(Items listed in a dataset)
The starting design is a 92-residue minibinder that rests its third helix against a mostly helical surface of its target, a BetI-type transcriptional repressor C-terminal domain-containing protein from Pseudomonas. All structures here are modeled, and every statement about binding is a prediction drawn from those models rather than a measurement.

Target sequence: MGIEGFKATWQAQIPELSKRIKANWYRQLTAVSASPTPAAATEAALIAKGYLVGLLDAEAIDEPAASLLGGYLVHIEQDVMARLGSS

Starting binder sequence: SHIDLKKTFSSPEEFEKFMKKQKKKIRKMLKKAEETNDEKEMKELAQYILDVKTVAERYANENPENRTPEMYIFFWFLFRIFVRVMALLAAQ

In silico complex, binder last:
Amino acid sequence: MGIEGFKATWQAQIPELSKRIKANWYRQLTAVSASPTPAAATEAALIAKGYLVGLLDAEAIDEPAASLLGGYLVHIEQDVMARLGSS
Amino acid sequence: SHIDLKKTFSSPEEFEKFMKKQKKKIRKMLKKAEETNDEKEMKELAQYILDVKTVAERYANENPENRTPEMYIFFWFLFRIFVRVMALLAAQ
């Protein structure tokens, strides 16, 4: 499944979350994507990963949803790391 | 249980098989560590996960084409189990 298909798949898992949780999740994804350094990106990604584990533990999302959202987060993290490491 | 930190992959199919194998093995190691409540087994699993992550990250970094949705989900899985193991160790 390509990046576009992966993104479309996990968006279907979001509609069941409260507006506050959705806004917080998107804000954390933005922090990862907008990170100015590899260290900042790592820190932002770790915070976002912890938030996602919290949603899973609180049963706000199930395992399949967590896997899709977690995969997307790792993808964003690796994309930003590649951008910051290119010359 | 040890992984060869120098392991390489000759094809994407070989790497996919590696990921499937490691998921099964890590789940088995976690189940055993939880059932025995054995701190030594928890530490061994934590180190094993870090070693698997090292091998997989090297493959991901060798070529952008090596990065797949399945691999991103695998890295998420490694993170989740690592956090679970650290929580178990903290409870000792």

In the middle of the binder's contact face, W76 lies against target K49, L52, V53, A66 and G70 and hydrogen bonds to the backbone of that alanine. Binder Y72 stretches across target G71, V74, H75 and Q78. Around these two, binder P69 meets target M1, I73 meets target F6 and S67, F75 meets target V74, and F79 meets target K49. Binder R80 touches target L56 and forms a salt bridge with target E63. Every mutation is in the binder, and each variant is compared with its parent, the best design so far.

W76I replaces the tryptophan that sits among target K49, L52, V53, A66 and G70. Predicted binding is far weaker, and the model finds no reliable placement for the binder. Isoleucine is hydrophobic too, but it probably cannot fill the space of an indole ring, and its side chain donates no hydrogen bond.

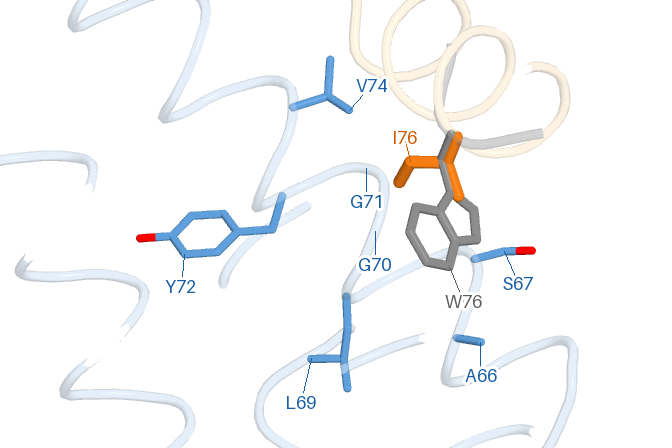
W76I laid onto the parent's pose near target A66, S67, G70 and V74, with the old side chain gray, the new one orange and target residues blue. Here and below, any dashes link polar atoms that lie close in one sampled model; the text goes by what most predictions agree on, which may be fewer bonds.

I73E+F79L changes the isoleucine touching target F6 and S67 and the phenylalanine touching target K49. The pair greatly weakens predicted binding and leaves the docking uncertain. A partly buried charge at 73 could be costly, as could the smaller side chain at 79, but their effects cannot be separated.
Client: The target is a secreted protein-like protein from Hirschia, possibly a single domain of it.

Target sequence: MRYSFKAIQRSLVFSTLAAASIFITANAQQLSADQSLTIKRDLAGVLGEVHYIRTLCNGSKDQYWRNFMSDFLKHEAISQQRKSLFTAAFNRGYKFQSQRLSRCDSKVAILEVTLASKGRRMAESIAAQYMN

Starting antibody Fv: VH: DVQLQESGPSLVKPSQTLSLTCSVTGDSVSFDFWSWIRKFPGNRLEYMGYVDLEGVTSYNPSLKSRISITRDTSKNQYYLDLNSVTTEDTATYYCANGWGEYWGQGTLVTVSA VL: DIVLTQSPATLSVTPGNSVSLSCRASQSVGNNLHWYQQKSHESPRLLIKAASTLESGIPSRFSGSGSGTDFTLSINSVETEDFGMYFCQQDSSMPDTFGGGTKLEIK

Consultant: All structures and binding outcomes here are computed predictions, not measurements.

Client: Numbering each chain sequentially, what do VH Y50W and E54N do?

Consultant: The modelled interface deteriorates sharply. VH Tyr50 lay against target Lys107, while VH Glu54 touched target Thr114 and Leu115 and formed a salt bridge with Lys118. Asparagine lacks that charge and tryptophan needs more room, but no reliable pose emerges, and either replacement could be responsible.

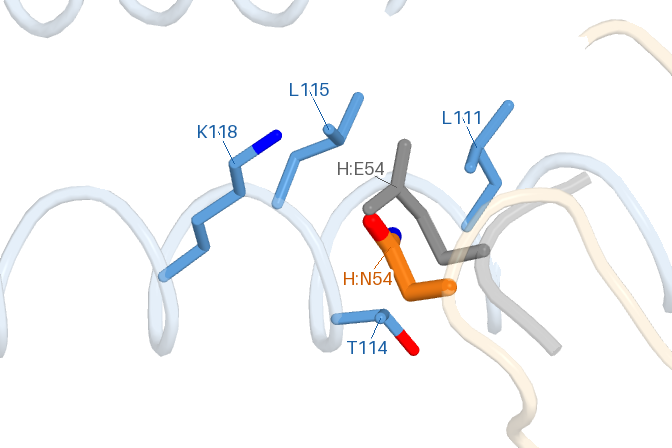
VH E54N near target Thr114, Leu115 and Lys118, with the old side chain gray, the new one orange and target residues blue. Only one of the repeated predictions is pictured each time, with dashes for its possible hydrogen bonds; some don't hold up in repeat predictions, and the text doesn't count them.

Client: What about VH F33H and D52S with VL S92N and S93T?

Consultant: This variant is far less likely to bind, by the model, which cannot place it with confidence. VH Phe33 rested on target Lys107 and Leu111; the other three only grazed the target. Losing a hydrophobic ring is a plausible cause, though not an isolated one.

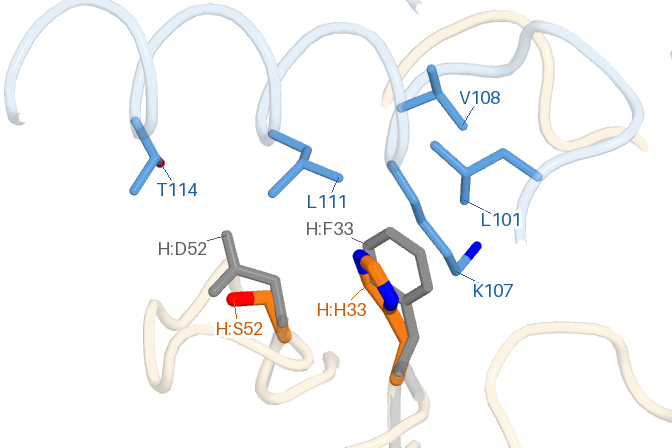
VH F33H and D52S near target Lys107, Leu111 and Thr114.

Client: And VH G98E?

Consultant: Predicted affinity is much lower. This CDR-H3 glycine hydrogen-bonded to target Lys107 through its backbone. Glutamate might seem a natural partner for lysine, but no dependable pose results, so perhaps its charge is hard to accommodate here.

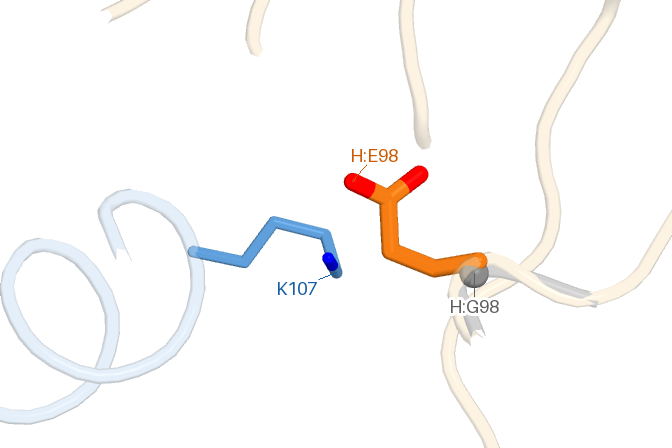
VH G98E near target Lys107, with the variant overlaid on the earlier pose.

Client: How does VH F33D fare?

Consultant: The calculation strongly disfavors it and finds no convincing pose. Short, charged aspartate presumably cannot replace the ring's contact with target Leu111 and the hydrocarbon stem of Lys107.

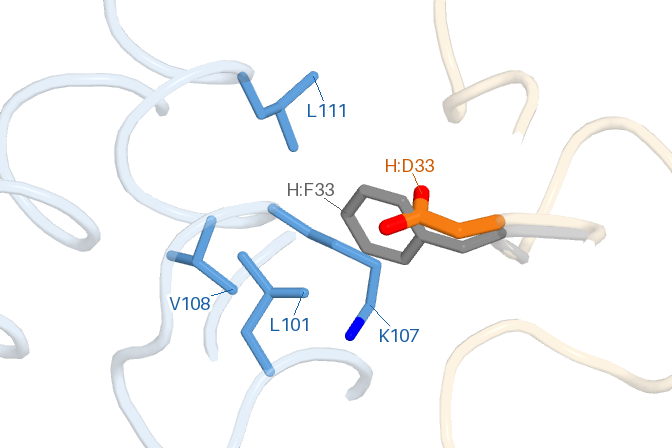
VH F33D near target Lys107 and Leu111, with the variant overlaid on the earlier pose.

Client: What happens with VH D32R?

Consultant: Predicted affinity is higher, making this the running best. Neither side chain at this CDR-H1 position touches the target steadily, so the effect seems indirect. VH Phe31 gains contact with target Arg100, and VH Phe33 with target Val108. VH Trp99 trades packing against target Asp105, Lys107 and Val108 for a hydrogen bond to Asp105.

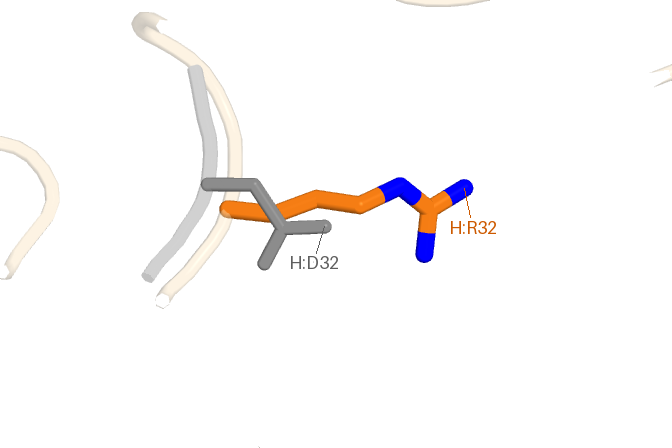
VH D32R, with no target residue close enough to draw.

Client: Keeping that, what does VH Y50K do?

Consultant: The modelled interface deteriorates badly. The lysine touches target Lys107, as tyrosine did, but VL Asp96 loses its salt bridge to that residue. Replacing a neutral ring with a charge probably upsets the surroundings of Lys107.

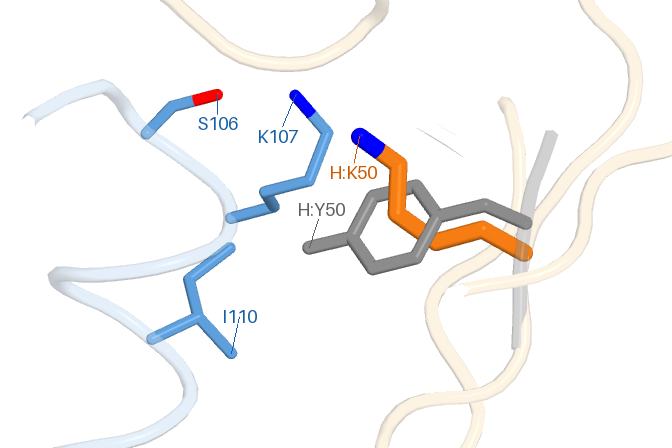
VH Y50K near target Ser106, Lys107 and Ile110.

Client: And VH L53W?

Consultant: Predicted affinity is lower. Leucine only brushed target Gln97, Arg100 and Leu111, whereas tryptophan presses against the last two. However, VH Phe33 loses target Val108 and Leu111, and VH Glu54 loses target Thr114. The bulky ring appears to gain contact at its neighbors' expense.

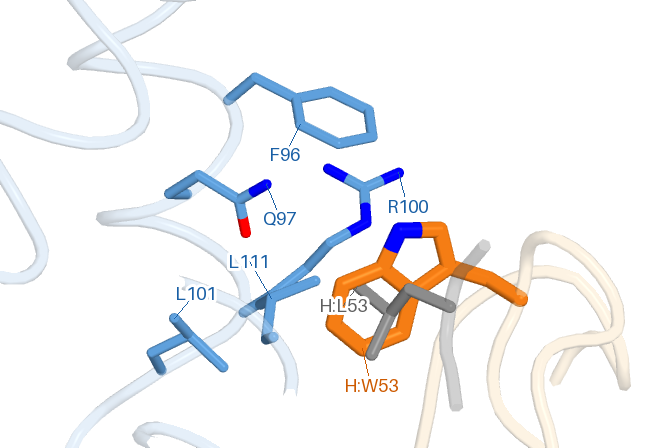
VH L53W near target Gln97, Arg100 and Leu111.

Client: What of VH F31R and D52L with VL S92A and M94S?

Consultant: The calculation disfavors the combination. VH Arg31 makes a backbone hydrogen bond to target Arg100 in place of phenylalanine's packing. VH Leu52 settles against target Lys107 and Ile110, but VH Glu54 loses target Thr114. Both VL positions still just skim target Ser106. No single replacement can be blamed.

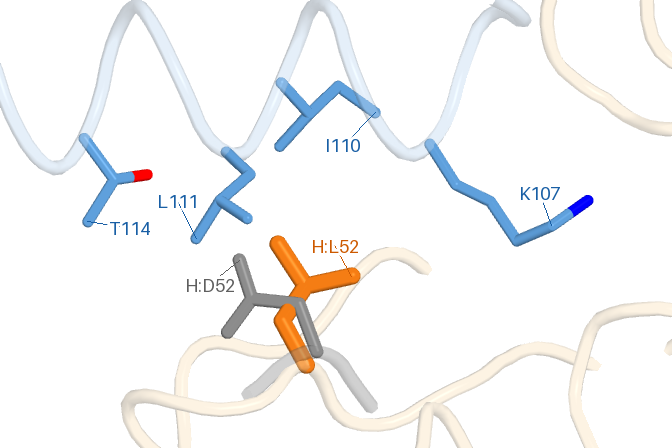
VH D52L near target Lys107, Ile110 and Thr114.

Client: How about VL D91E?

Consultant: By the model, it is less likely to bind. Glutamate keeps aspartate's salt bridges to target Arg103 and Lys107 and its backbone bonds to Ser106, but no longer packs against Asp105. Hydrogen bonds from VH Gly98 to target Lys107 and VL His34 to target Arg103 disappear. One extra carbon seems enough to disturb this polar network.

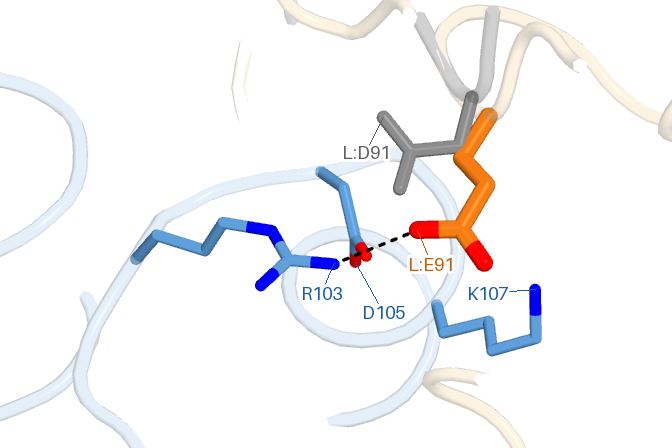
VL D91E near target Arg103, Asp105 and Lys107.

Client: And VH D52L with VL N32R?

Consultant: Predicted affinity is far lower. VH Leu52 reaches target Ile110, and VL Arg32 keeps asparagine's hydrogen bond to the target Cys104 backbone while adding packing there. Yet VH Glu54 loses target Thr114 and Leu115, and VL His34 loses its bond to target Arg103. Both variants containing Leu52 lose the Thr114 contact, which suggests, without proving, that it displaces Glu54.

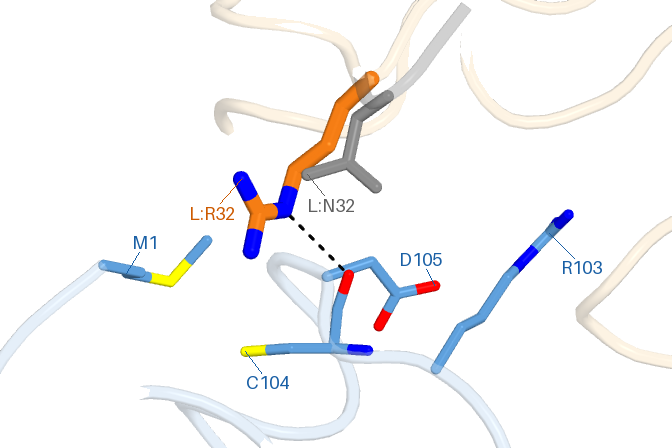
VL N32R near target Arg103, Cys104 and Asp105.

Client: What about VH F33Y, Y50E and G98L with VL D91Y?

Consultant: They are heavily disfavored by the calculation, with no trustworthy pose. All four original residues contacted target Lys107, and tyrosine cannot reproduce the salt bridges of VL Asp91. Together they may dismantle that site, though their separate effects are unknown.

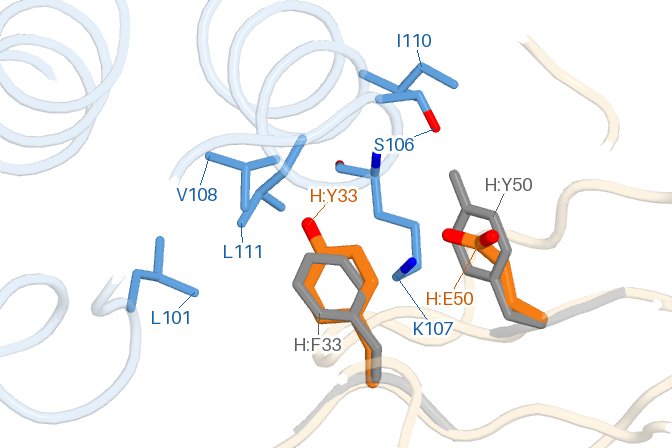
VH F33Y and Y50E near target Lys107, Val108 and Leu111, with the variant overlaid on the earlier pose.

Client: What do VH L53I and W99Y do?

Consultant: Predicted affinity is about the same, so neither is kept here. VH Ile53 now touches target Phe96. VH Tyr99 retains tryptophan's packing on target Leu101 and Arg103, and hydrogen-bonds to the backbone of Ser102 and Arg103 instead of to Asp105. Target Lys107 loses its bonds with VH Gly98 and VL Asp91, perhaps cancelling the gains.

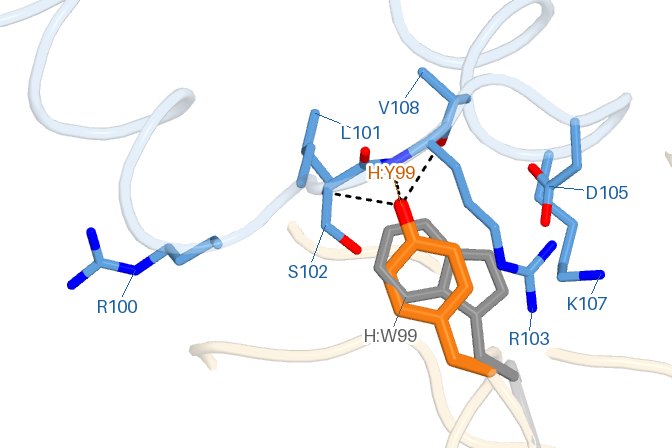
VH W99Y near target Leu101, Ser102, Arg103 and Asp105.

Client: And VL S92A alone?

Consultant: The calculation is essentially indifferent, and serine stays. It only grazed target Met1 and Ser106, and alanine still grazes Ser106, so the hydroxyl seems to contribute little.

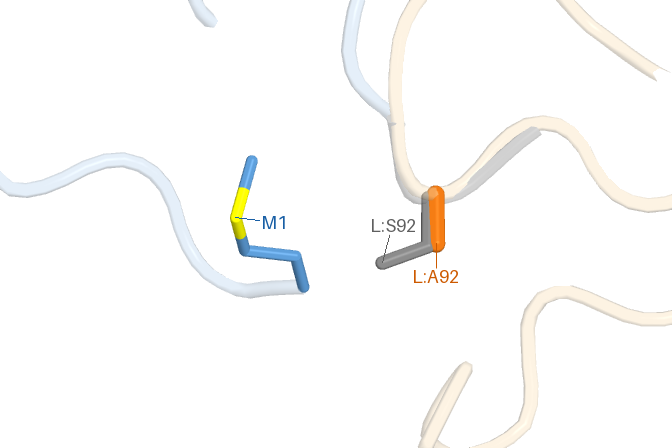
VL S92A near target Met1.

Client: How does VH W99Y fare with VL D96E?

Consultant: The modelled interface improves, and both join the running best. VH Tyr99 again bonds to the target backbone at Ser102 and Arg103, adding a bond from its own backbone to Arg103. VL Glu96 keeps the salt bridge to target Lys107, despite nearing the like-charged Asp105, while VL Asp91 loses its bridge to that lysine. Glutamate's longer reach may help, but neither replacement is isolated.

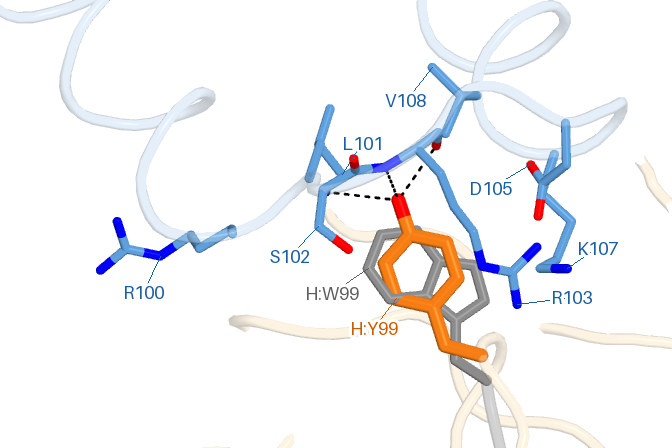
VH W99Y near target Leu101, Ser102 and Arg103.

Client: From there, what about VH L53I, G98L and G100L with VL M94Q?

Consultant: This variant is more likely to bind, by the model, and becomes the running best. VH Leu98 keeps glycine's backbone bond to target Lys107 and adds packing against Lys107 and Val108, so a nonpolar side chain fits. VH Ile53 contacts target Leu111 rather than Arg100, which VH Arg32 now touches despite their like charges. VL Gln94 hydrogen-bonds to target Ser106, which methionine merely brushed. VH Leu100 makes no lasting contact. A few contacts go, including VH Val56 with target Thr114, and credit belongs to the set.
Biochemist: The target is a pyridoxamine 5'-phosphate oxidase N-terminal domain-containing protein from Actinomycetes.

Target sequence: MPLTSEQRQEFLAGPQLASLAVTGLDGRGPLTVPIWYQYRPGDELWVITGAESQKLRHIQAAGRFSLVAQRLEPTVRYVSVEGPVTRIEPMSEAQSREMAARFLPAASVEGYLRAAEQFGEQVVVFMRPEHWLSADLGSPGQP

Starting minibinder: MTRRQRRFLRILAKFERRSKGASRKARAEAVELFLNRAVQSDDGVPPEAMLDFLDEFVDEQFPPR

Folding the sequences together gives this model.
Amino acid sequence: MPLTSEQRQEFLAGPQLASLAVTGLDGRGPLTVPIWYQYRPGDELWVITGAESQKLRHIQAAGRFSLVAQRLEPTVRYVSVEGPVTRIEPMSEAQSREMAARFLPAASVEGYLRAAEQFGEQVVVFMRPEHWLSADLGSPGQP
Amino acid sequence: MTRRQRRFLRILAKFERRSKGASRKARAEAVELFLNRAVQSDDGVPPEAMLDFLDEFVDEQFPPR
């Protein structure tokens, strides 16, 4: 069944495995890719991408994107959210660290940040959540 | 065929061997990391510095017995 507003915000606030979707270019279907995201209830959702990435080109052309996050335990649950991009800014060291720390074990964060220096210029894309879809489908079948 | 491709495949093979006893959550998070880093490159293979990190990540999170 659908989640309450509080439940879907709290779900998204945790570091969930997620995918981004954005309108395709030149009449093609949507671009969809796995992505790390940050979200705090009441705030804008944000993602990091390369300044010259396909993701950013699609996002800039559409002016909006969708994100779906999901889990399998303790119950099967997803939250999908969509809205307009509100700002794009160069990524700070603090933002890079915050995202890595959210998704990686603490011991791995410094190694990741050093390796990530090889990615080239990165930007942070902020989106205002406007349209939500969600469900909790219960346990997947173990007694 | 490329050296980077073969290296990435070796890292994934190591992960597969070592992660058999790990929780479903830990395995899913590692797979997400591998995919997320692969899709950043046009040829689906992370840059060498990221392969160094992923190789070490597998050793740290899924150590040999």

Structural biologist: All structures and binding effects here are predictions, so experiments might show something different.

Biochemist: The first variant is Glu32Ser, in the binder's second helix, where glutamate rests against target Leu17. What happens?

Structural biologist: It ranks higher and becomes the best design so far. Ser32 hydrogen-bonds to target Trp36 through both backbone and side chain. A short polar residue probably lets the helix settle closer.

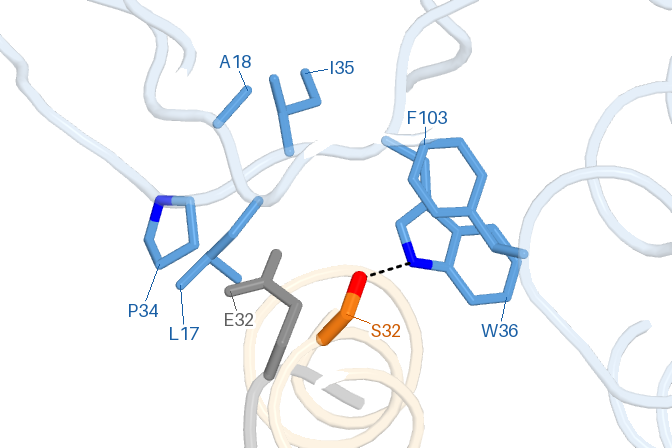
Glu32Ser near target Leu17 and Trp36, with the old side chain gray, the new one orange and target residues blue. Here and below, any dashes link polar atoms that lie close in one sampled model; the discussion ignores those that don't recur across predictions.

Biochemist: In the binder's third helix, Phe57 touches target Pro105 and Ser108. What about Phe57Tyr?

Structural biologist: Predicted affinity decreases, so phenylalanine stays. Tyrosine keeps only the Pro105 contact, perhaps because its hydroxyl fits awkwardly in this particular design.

### EXERCISE
All that is wanted is an exact copy of the lines above from the one with "Glu32Ser near target" through the one with "Biochemist: In the", with both ends included.

### RESPONSE AREA
Glu32Ser near target Leu17 and Trp36, with the old side chain gray, the new one orange and target residues blue. Here and below, any dashes link polar atoms that lie close in one sampled model; the discussion ignores those that don't recur across predictions.

Biochemist: In the binder's third helix, Phe57 touches target Pro105 and Ser108. What about Phe57Tyr?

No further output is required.